Your instructions>
Starting at the line that holds "Heavy G57A with target L13, N14 and W15.", quote every line through the end of the records, both boundary lines included. Omit the pictures.

Exercise input>

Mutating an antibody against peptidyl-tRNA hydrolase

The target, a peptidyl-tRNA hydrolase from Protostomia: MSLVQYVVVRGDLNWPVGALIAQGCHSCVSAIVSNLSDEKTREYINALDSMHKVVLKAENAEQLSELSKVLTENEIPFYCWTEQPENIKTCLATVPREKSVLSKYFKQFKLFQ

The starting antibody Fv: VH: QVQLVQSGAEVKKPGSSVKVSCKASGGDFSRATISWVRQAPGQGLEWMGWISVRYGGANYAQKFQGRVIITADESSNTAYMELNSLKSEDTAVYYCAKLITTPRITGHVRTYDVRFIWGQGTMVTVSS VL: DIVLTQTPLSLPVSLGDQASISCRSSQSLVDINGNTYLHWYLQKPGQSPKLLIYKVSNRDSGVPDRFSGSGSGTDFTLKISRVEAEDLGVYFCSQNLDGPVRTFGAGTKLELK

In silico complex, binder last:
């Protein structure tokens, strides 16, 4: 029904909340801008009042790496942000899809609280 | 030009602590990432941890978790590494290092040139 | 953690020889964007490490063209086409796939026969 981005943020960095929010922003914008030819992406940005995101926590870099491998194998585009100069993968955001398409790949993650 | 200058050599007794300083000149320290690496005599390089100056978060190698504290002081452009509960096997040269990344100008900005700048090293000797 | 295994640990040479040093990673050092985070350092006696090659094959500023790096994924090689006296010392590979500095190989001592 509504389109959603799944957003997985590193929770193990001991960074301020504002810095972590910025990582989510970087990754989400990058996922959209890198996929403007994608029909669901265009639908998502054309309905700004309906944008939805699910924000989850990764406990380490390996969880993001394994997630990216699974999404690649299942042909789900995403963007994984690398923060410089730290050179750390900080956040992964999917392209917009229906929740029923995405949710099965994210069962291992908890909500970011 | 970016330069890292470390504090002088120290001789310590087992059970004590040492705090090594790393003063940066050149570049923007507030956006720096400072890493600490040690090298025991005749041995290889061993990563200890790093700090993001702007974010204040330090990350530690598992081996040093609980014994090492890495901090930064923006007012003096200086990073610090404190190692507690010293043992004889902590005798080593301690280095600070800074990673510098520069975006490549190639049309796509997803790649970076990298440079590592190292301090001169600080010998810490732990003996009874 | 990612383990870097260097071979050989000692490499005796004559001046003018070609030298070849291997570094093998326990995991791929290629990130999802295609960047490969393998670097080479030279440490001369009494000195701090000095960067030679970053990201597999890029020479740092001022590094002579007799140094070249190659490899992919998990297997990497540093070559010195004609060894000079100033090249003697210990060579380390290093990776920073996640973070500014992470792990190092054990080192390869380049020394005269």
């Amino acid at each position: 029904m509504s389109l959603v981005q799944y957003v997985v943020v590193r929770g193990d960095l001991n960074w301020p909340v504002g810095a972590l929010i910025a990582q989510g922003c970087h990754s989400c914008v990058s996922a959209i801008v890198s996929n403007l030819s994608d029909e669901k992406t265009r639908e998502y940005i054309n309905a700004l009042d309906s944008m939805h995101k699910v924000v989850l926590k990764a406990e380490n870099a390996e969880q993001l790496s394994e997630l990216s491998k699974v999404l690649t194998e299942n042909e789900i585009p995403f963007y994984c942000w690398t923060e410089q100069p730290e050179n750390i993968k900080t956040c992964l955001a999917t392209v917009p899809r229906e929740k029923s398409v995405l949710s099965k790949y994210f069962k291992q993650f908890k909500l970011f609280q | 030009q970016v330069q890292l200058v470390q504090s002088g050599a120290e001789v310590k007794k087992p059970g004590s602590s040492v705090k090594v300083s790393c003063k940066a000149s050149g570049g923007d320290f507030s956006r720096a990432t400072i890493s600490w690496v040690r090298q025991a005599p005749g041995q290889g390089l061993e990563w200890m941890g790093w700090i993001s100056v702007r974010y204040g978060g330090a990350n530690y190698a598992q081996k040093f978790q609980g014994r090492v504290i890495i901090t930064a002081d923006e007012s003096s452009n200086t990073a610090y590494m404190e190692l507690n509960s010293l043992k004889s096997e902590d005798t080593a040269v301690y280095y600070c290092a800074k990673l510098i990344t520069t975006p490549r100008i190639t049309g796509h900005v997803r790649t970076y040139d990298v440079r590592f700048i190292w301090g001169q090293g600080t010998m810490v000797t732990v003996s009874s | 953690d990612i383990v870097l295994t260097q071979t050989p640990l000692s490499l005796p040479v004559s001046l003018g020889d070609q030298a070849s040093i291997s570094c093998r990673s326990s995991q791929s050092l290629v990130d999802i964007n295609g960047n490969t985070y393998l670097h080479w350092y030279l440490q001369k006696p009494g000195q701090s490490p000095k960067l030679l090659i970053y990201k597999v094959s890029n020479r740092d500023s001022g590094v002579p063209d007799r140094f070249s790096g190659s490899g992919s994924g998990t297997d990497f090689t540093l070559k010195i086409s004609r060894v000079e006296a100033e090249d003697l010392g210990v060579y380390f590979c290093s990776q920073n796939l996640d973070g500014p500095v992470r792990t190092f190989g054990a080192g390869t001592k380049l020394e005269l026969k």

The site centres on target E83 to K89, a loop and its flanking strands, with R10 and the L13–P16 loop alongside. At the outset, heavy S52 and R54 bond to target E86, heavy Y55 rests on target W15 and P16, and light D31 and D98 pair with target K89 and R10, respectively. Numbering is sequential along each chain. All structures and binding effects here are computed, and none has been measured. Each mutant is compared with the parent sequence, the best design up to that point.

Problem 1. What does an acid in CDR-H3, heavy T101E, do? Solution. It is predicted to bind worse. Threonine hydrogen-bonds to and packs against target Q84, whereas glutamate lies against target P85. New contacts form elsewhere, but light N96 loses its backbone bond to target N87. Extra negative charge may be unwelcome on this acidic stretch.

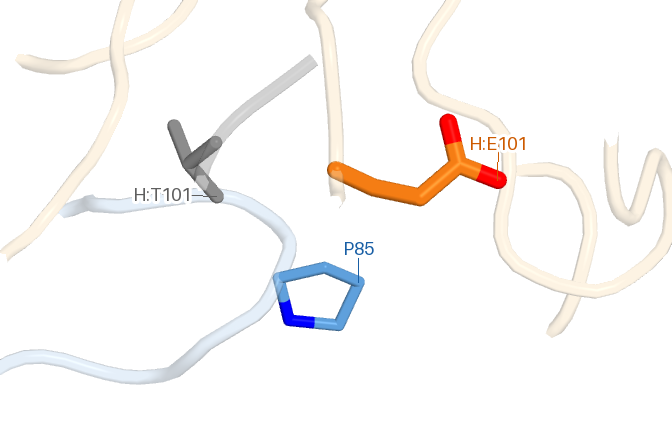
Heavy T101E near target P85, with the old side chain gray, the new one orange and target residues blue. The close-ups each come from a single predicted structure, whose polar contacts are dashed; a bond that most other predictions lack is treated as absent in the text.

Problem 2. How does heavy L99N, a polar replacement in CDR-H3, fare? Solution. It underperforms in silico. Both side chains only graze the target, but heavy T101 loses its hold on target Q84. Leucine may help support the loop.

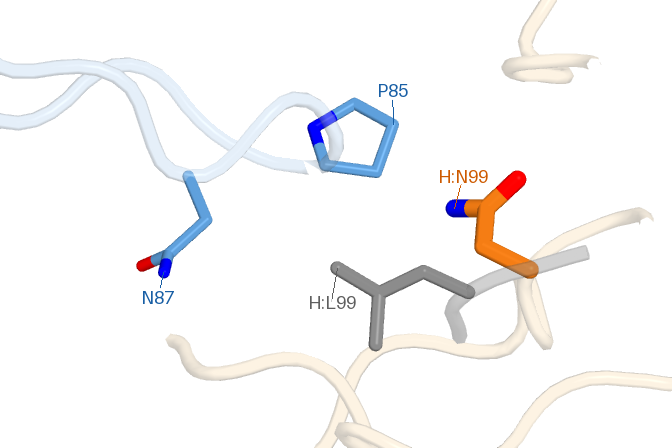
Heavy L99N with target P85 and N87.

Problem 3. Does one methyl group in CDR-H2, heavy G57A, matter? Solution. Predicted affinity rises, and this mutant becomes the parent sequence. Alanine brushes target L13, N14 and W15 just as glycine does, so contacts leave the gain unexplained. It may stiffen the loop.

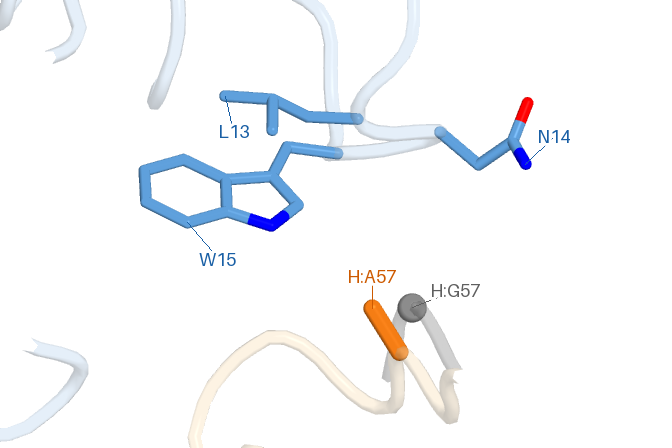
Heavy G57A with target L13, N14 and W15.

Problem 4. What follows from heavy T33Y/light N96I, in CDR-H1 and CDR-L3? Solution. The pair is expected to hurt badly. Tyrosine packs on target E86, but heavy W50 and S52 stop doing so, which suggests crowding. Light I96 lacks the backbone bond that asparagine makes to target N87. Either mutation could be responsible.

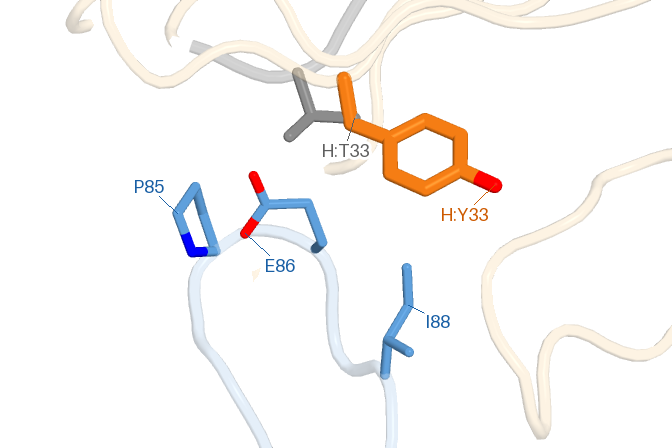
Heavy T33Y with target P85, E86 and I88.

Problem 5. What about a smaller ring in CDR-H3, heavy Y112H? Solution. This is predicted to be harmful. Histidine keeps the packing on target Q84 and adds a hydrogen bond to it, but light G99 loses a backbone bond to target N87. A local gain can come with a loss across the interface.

Expected answer>
Heavy G57A with target L13, N14 and W15.

Problem 4. What follows from heavy T33Y/light N96I, in CDR-H1 and CDR-L3? Solution. The pair is expected to hurt badly. Tyrosine packs on target E86, but heavy W50 and S52 stop doing so, which suggests crowding. Light I96 lacks the backbone bond that asparagine makes to target N87. Either mutation could be responsible.

Heavy T33Y with target P85, E86 and I88.

Problem 5. What about a smaller ring in CDR-H3, heavy Y112H? Solution. This is predicted to be harmful. Histidine keeps the packing on target Q84 and adds a hydrogen bond to it, but light G99 loses a backbone bond to target N87. A local gain can come with a loss across the interface.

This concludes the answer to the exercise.